The expected output is each line in the data below that includes the string "lies".
-------- Records shown
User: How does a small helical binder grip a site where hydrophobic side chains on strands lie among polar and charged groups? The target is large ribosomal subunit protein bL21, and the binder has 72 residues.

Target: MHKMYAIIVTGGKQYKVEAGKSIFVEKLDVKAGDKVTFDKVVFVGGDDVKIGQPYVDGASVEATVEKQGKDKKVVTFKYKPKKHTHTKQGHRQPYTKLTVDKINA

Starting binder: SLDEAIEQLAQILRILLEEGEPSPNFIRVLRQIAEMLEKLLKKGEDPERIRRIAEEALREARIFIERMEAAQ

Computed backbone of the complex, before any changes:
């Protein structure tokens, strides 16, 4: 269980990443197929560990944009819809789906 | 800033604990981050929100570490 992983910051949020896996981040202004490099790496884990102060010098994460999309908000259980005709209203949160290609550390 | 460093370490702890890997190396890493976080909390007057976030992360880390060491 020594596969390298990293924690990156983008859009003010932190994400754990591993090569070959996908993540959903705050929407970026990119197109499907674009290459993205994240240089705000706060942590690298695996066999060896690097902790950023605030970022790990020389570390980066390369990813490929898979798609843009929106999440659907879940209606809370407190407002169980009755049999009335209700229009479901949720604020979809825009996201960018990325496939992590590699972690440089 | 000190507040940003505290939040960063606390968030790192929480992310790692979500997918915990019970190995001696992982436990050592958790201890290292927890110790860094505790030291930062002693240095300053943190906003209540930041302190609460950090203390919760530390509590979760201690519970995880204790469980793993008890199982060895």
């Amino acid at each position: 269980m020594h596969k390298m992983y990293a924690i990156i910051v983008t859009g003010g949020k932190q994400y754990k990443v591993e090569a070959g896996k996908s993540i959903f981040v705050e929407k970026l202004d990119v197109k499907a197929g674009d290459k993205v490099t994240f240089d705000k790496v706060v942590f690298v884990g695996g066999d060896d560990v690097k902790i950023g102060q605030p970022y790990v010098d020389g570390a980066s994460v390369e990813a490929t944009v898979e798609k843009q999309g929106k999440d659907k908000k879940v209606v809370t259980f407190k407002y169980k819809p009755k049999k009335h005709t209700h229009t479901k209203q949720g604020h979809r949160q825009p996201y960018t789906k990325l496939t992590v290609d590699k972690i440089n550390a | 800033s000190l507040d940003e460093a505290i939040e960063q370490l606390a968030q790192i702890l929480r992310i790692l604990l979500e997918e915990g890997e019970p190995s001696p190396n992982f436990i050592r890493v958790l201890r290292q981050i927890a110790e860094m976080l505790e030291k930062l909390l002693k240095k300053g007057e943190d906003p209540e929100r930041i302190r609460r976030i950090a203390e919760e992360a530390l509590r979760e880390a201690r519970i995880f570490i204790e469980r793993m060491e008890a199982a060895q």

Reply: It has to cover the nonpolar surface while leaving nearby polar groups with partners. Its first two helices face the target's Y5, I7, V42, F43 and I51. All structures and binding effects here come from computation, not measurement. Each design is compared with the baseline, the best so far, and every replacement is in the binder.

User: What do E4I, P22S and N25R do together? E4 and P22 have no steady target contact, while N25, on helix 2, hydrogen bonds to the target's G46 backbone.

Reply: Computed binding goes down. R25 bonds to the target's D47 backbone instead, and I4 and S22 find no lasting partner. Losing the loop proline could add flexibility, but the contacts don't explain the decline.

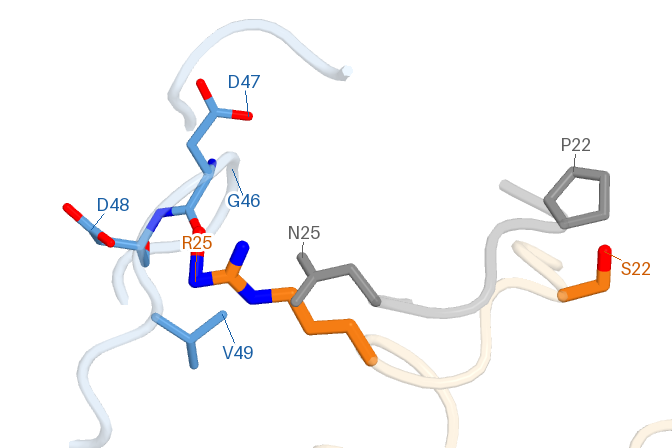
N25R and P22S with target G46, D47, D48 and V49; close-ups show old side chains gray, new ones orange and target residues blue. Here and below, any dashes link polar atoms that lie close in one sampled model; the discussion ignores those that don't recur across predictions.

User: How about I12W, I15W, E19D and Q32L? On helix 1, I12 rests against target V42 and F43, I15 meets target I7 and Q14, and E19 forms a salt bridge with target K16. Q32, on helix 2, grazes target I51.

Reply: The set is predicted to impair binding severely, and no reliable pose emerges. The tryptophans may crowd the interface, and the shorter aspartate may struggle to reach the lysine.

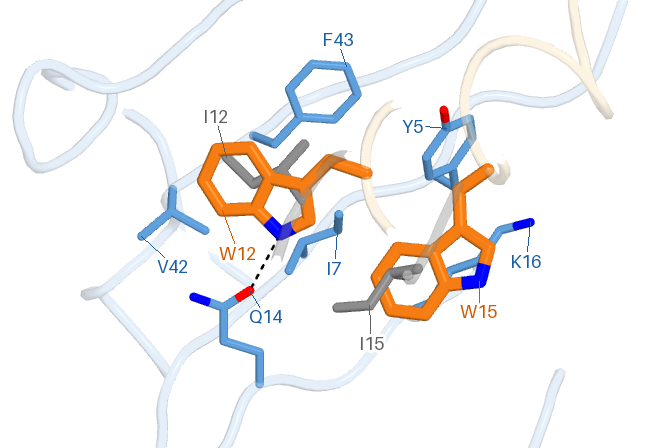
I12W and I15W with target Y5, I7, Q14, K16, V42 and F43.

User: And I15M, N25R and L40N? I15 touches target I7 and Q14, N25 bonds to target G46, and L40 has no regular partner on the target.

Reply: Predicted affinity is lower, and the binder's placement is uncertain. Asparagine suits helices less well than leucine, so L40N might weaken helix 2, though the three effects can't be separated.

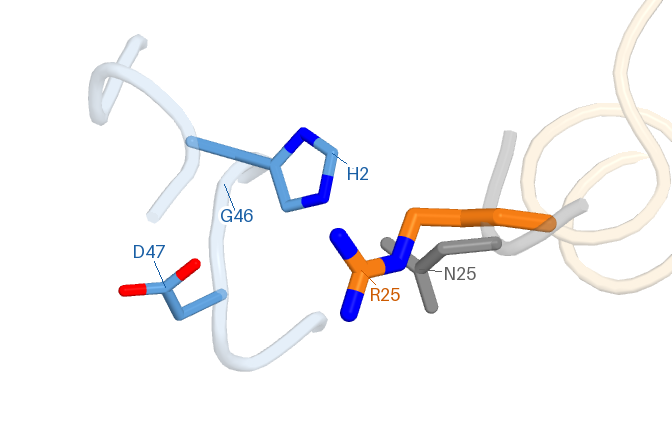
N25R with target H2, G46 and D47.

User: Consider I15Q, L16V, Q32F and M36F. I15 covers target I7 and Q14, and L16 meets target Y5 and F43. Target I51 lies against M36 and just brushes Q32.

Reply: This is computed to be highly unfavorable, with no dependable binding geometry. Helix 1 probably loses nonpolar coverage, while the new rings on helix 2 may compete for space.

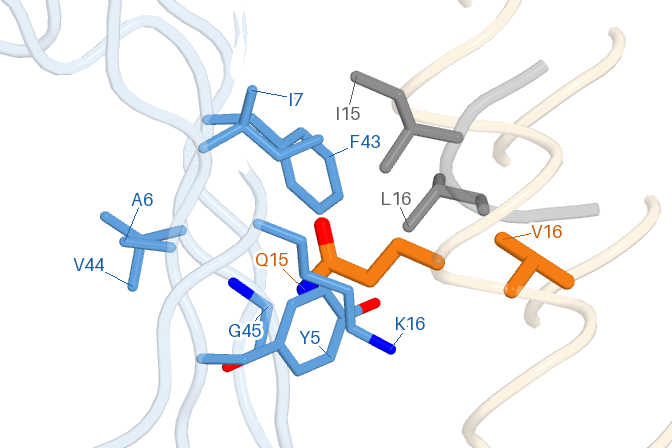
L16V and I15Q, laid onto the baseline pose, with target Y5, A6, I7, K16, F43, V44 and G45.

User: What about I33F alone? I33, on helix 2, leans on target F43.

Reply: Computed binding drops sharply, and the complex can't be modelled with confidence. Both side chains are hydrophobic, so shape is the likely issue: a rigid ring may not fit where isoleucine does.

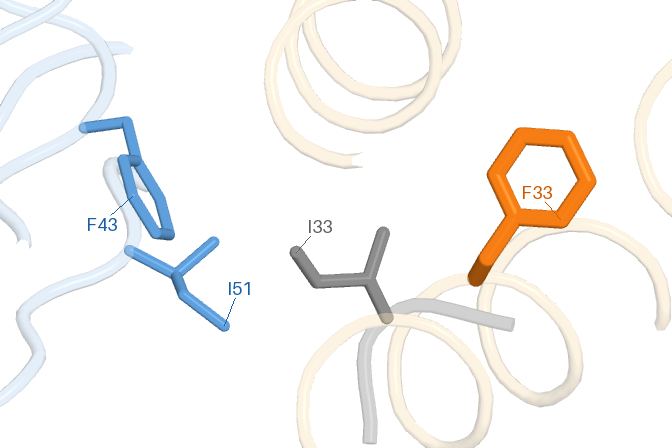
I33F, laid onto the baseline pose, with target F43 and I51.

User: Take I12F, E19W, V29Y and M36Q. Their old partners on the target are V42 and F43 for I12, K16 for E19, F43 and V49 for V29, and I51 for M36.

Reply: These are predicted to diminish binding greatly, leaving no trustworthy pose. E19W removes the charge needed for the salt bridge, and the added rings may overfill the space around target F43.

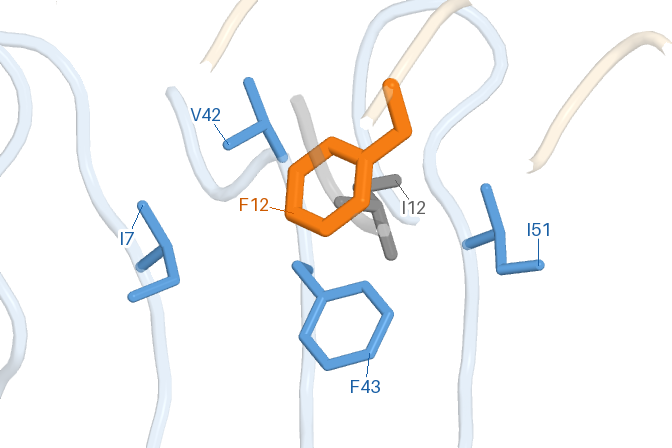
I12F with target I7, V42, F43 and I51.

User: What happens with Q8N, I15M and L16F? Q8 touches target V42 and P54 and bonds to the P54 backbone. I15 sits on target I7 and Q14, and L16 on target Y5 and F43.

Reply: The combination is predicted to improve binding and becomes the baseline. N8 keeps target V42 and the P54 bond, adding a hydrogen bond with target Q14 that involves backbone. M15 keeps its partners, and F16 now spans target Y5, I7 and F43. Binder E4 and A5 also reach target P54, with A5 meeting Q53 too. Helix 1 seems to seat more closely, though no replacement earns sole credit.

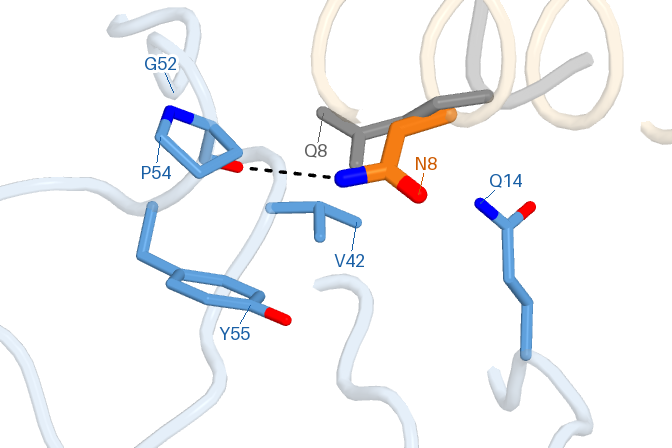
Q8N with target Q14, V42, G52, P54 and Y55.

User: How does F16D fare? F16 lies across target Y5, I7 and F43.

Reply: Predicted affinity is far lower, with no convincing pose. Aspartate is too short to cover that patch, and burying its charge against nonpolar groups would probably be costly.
----------------
→ Response below
User: Consider I15Q, L16V, Q32F and M36F. I15 covers target I7 and Q14, and L16 meets target Y5 and F43. Target I51 lies against M36 and just brushes Q32.
User: How does F16D fare? F16 lies across target Y5, I7 and F43.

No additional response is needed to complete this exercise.